In my original draft
of this review, the word count had reached 750 before I had even started
discussing Distortion. I was attempting to address Merritt's ceaseless
referencing, both to the history of popular music and, to an increasing extent,
his own work. I thought this sort of approach would befit the review's
appearance on PA. But then, well, I sort of wrote myself into a corner.
(Whether that approach basically starts out in the corner is another matter…)
So I got over myself and started over.
How, then, does
Distortion stack up? Merritt's wordplay is there in all its finest, as is his
taste for internal rhymes, impeccable arrangements, and memorable melodies. In
addition, the breadth of the music's references continues to impress: "Too
Drunk to Dream" sounds like an homage to a Buddy Holly-era break-up tune, no
matter how abject the lyrics turn; "California Girls" is a scathing, violent,
and hysterical inversion of the Beach Boys' original sentiment, and so on.
Another strategy
would have been to identify each song's antecedents on prior TMF albums; with
Distortion, I think Merritt has turned more inward than before. Underneath each
song, I heard shades and allusions and snippets of earlier TMF tunes. Was that
a bit of "Fear of Trains" in the piano run in the background of "Drive on,
Driver?" Was "Xavier Says" on Distant Plastic Trees? If not, was "Please Stop
Dancing" on Get Lost? Is "Mr. Mistletoe" an even-more-bitter cousin to Hyacinth
& Thistle's "I've Got New York?"
What to make of all
this footnoting? Does it, in the end, matter? At the end of the day, what if
"Old Fools" sounds sort of like something that I'm pretty sure was on Volume 3
of 69 Love Songs? No, it does not, because the doleful observer of "Old Fools"

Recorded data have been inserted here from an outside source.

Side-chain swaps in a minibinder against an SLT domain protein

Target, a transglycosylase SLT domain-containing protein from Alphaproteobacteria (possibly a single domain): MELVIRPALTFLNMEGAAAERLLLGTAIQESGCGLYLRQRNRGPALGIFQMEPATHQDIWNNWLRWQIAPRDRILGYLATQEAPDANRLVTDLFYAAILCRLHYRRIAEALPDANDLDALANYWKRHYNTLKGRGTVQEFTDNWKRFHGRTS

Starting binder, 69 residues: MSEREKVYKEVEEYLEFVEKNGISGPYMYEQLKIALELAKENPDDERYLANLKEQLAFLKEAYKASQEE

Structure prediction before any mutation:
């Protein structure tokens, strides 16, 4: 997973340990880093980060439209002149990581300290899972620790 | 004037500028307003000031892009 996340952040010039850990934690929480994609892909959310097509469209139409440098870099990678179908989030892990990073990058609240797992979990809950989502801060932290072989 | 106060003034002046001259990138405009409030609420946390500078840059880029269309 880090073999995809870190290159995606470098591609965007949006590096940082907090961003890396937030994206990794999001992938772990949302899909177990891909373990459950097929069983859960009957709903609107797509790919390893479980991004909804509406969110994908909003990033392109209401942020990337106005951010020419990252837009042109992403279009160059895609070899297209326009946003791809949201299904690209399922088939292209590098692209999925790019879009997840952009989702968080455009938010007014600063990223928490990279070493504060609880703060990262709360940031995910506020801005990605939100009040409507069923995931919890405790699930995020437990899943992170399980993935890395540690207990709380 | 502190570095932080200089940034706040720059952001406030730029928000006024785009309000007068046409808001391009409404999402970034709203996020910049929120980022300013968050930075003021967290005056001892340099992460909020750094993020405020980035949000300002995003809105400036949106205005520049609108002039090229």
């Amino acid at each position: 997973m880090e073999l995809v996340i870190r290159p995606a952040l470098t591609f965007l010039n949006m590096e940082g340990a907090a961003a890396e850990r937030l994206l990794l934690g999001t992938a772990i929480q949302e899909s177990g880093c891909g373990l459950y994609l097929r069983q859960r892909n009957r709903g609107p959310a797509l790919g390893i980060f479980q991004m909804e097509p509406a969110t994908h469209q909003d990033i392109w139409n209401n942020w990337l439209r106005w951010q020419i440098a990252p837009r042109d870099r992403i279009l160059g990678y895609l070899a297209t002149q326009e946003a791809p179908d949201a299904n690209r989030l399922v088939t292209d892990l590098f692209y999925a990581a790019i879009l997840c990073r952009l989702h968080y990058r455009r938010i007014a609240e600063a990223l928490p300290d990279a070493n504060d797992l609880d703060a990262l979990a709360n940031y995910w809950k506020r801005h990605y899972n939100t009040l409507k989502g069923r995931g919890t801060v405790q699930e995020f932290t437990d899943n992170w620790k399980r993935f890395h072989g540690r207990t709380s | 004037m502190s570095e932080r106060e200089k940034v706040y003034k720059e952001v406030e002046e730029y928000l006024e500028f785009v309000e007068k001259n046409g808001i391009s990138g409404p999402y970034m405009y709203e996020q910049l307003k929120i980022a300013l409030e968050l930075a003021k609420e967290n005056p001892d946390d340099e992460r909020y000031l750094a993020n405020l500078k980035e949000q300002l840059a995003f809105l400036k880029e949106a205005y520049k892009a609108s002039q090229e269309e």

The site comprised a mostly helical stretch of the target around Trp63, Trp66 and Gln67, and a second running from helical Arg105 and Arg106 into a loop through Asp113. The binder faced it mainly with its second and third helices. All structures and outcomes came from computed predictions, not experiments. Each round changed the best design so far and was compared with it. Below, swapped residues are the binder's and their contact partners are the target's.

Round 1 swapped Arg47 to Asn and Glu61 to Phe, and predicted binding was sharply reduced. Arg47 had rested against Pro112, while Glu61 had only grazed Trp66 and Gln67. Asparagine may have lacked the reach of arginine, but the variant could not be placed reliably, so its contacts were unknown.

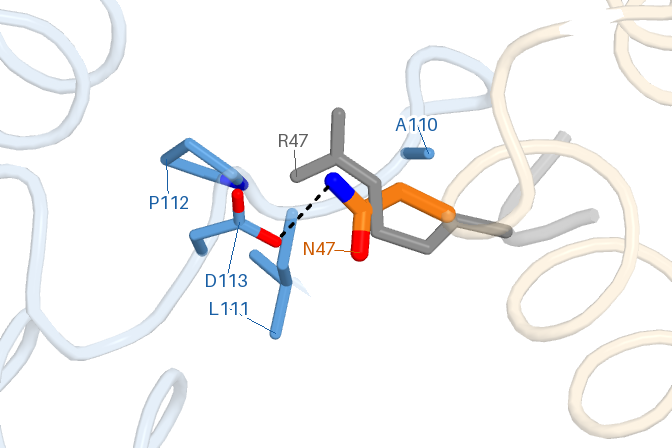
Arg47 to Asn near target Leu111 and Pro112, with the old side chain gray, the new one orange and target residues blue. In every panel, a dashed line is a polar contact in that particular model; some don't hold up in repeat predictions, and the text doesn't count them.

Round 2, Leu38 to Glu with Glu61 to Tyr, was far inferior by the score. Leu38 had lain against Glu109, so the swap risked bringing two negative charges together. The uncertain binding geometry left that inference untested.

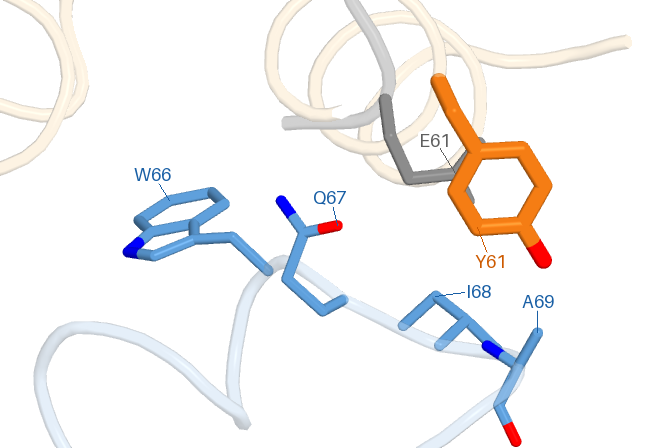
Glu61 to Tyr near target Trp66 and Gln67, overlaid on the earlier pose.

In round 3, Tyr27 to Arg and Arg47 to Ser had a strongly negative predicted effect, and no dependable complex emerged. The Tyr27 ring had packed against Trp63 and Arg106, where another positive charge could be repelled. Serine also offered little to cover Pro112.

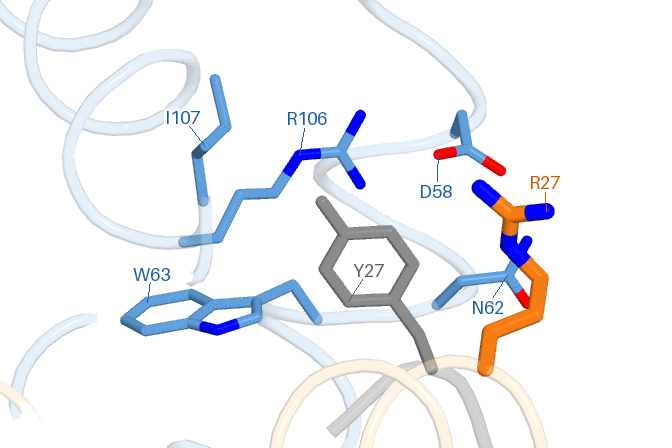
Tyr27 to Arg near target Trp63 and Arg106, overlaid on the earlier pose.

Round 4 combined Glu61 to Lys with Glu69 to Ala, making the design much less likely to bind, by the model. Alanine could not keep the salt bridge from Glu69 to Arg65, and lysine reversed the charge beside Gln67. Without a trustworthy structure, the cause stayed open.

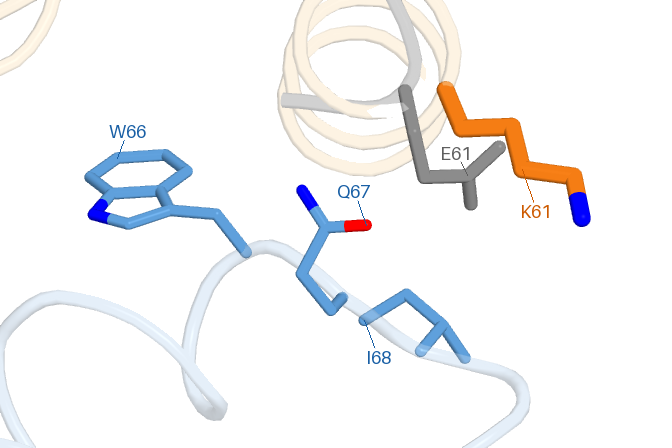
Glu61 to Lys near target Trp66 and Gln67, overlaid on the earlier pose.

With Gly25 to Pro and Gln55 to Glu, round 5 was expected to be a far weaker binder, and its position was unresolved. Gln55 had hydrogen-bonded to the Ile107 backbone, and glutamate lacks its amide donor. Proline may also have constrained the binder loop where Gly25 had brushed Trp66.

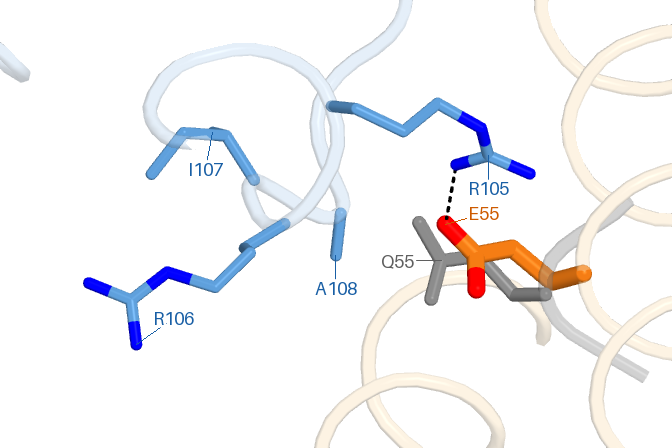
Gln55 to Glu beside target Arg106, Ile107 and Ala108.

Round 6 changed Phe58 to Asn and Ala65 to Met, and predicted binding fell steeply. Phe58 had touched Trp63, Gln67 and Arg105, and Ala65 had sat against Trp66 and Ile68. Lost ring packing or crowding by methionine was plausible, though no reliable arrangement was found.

almost makes me cry every time. And the same goes for "I'll Dream Alone," in
all its melodramatic beauty. That song makes me want to get a barstool and a
mic and start telling you about a girl I knew in college, which is why it's my
favorite on the album. And what about the goofy-at-first-glance "The Nun's
Litany?" Well, it's been a while since a song made me laugh and then want to
look back on life and wonder about what could have been. And "Courtesans" –
rarely has a song so successfully taken a gimlet-eyed look at an entire
vocation while pulling on your heartstrings so consistently.

Also, does it matter
that I've avoided the whole distortion thing on Distortion? Well, I'd argue
that the distortion is sort of beside the point; it is what it is. In its weird
way it's both entirely integral to the album, and yet, unnecessary, and this
may be where Merritt trips himself up: his clinicism. I remember Merritt once
discussing the equivalence of sounds generated by different sources; that is –
permit me to butcher his point here – an electrical guitar shouldn't, on some
level, be considered any differently than an acoustic guitar or a synth. All
three generate waves, after all. From this point of view, experimenting with
sounds becomes just that: an experiment. And so, the loud songs aren't really that
loud – they're "loud." It's to Merritt's credit that he taps such a deep well
of real feeling, in spite of each song being held at arm's length. Of course,
it's that the songs are at war with themselves that makes me love it in the
first place. It's why it's a Magnetic Fields record in the first place, and a great one at that.